WHAT THIS TASK INVOLVES
From the data that follows, print exactly the lines starting at the one containing "Every structure and" and ending at the one containing "Problem: What would"; include both of them and nothing more.

Dataset excerpts
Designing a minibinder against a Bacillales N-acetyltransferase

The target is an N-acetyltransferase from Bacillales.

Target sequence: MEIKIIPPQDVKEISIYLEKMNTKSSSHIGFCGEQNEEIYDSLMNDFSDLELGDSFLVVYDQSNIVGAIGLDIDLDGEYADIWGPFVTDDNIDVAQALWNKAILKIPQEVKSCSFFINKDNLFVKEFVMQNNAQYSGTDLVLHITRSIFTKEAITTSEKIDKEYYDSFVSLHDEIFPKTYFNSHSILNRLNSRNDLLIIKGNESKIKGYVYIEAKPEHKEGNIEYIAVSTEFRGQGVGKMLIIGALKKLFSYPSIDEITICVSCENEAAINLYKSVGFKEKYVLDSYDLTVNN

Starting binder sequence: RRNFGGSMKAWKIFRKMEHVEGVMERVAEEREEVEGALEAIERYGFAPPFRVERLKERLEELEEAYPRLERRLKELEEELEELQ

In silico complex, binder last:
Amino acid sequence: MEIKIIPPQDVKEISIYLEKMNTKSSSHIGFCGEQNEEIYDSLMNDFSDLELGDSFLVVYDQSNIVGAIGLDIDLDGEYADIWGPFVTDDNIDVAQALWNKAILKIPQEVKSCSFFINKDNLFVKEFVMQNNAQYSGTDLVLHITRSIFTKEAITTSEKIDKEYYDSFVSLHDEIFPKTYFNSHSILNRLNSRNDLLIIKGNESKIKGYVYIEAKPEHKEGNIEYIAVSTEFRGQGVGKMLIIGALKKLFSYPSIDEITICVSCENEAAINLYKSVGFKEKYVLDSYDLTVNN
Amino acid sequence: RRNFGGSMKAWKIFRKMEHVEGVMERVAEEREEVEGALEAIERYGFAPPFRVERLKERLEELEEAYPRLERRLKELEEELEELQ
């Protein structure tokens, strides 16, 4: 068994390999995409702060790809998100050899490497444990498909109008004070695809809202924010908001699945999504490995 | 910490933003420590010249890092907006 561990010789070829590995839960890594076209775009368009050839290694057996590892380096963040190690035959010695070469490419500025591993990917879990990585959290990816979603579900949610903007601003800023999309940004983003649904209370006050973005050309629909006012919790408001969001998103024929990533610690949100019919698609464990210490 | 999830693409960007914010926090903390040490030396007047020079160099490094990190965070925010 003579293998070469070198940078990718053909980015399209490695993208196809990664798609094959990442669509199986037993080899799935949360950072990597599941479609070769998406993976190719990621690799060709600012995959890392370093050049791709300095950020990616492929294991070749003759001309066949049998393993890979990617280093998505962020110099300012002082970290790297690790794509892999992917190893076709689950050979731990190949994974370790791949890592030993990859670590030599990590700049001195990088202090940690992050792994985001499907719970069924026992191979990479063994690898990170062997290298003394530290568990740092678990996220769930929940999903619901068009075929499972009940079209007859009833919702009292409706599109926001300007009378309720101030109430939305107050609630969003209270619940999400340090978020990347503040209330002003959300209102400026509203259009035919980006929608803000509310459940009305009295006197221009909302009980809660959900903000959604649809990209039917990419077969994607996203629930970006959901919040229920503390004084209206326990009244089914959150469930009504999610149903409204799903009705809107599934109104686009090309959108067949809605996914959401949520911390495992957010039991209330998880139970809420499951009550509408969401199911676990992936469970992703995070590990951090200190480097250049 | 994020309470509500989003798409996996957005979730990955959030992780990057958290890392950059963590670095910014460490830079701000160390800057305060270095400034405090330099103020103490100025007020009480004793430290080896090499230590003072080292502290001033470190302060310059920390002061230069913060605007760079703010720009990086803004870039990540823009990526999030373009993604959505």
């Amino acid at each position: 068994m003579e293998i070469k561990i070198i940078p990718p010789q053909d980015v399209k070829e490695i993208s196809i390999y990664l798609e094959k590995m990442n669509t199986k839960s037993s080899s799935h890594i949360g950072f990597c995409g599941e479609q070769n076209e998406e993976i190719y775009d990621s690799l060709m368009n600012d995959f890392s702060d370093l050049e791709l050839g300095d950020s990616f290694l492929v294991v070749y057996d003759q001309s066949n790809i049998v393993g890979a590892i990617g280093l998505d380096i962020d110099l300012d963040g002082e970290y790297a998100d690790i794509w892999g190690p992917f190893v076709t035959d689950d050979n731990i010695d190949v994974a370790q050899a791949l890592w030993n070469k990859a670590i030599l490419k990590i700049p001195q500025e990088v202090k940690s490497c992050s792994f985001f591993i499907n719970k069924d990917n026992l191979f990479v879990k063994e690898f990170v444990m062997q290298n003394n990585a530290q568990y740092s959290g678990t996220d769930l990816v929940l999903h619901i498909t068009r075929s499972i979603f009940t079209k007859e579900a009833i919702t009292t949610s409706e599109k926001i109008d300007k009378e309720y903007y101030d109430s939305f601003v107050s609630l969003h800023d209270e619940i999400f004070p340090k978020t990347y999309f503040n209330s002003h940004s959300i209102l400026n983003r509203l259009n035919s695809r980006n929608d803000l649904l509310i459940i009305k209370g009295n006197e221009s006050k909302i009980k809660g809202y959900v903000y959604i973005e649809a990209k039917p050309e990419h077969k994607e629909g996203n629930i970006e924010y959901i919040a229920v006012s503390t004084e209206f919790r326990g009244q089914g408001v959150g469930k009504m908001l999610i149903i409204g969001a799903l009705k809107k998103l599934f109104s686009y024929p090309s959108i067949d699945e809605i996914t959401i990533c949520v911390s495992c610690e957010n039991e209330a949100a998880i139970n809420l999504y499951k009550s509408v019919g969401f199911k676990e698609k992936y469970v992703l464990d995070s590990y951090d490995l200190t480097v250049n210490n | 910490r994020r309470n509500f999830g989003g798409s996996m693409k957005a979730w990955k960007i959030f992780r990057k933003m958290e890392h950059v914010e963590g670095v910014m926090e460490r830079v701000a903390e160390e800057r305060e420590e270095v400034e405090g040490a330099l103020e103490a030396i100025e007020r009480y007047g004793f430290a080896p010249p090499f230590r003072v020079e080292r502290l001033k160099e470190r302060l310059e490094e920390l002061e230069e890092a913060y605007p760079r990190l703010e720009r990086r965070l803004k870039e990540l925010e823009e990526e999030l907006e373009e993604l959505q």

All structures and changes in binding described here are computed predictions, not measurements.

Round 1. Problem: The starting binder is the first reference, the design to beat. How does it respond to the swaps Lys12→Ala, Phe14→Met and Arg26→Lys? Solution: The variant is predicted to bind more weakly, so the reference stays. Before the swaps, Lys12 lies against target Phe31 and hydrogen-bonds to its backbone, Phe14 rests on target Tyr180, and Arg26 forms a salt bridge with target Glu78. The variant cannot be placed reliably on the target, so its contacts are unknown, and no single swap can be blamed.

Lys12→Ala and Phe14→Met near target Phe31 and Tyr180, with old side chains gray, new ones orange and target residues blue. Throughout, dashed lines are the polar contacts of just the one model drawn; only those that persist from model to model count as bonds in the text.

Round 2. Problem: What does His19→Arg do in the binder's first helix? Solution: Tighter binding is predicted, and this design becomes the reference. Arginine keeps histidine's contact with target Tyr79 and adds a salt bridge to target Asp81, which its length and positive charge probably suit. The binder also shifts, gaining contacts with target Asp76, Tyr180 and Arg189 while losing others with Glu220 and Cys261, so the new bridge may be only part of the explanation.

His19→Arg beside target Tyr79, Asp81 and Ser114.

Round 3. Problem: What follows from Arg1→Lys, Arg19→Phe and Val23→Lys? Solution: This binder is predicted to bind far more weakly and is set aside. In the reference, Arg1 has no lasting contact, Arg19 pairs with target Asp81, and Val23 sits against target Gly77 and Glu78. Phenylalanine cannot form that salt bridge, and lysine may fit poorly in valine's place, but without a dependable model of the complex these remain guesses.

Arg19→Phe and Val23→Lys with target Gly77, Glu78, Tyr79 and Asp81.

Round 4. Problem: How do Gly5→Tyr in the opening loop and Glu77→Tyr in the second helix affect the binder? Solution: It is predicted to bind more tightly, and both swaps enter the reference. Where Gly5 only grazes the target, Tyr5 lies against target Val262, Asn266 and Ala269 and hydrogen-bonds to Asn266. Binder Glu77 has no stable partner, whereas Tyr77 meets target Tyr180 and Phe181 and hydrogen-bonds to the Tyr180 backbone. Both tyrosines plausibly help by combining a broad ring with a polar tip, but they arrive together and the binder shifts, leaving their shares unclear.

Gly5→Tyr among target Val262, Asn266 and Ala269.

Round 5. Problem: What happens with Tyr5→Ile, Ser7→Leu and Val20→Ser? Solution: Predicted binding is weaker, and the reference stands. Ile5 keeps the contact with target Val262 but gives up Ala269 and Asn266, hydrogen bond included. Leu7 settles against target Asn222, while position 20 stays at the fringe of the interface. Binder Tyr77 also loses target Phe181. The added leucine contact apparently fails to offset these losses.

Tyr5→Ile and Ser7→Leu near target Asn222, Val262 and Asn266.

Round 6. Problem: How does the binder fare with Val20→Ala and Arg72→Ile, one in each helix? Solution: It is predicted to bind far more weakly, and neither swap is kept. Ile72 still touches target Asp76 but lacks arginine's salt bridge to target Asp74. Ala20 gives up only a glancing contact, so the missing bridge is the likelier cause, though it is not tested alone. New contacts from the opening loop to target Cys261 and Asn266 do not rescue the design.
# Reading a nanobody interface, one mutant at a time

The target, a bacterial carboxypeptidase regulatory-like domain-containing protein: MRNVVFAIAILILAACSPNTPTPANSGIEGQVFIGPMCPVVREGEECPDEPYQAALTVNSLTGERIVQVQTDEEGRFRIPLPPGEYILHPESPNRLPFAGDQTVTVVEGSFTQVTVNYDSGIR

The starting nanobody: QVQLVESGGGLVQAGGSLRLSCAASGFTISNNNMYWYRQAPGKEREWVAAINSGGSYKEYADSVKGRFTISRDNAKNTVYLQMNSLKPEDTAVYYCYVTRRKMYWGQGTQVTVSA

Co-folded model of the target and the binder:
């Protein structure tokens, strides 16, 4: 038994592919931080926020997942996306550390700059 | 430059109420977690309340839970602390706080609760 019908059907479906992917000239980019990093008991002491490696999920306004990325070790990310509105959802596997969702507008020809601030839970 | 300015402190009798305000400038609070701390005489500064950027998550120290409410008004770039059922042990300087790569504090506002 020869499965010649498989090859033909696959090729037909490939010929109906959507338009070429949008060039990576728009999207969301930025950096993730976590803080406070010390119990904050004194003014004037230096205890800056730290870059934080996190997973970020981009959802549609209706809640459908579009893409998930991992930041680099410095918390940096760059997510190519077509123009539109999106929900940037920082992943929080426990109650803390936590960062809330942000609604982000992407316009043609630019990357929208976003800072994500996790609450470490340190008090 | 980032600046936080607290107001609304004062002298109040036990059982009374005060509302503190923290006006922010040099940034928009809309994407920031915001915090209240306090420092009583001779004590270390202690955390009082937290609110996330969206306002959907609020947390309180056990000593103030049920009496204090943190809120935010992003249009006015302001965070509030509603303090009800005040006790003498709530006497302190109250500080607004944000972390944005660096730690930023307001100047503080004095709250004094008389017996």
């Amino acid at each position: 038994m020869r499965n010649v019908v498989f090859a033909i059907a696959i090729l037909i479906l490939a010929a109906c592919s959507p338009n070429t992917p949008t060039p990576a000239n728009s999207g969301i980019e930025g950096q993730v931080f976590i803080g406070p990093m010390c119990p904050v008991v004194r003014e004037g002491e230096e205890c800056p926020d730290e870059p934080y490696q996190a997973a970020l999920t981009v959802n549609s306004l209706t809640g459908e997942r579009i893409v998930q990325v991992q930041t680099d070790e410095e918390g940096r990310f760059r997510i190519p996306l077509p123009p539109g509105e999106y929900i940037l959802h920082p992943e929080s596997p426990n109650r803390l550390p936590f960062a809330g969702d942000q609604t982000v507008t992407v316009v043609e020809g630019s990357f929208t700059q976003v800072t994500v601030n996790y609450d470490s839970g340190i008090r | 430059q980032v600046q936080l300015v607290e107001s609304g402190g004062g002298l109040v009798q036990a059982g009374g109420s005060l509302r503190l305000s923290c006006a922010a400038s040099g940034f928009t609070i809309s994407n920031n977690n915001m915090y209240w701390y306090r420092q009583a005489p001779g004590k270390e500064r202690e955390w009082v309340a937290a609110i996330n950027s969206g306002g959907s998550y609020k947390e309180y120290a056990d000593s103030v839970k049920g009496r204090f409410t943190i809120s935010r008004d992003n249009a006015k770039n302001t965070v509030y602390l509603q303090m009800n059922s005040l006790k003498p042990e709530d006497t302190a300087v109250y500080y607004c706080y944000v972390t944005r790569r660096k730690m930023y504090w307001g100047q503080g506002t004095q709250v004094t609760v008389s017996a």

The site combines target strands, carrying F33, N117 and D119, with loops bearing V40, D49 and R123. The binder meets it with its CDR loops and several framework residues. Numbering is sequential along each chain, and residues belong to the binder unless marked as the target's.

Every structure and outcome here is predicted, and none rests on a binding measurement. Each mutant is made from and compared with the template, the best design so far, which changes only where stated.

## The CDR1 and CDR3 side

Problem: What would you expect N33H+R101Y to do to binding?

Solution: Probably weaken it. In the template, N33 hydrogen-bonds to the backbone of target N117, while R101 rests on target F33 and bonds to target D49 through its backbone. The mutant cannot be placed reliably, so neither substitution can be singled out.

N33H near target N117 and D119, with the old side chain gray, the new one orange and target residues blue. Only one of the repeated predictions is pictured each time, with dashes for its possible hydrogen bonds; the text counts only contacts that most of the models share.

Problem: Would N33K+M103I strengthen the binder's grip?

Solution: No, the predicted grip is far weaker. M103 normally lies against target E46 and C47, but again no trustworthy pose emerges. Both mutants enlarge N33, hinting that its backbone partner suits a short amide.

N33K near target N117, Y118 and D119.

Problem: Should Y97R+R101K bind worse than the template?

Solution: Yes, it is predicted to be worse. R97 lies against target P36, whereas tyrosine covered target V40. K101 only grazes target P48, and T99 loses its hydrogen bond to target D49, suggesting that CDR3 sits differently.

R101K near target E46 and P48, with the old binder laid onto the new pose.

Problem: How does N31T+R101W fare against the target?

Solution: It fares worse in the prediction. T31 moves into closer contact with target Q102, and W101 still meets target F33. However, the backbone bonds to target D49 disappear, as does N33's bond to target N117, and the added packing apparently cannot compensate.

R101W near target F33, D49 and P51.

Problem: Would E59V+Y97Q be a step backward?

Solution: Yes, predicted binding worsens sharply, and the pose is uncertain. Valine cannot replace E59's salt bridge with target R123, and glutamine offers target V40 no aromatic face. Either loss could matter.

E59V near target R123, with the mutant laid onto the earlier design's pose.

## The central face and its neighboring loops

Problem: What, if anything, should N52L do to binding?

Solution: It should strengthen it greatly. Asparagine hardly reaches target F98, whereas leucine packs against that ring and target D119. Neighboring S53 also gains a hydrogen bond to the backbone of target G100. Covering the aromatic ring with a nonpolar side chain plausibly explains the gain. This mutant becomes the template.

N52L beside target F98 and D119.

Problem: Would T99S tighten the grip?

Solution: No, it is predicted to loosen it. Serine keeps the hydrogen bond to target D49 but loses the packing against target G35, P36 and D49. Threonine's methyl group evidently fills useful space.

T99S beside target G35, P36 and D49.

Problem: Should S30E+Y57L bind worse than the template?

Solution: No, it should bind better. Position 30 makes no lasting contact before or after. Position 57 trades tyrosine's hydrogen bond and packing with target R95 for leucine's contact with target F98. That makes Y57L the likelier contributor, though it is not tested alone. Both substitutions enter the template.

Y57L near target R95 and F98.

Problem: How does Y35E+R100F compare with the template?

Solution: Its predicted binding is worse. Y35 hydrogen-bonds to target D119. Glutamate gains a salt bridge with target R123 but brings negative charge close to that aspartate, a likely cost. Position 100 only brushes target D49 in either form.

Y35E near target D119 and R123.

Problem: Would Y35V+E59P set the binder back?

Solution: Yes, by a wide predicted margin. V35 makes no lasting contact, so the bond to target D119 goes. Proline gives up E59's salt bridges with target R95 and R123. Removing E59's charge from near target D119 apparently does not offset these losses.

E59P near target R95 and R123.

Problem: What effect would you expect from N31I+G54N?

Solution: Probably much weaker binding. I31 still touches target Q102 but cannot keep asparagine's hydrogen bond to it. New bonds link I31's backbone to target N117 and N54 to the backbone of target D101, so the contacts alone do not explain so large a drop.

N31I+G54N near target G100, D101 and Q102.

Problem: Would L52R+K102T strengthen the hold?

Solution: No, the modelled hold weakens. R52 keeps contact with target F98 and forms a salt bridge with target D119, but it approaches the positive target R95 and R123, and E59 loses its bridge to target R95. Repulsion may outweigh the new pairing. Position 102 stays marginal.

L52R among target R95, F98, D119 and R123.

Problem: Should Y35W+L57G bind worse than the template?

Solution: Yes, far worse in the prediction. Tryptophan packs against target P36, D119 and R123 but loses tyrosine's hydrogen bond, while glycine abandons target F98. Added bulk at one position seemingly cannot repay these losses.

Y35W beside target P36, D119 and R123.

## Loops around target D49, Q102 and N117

ANSWER
Every structure and outcome here is predicted, and none rests on a binding measurement. Each mutant is made from and compared with the template, the best design so far, which changes only where stated.

## The CDR1 and CDR3 side

Problem: What would you expect N33H+R101Y to do to binding?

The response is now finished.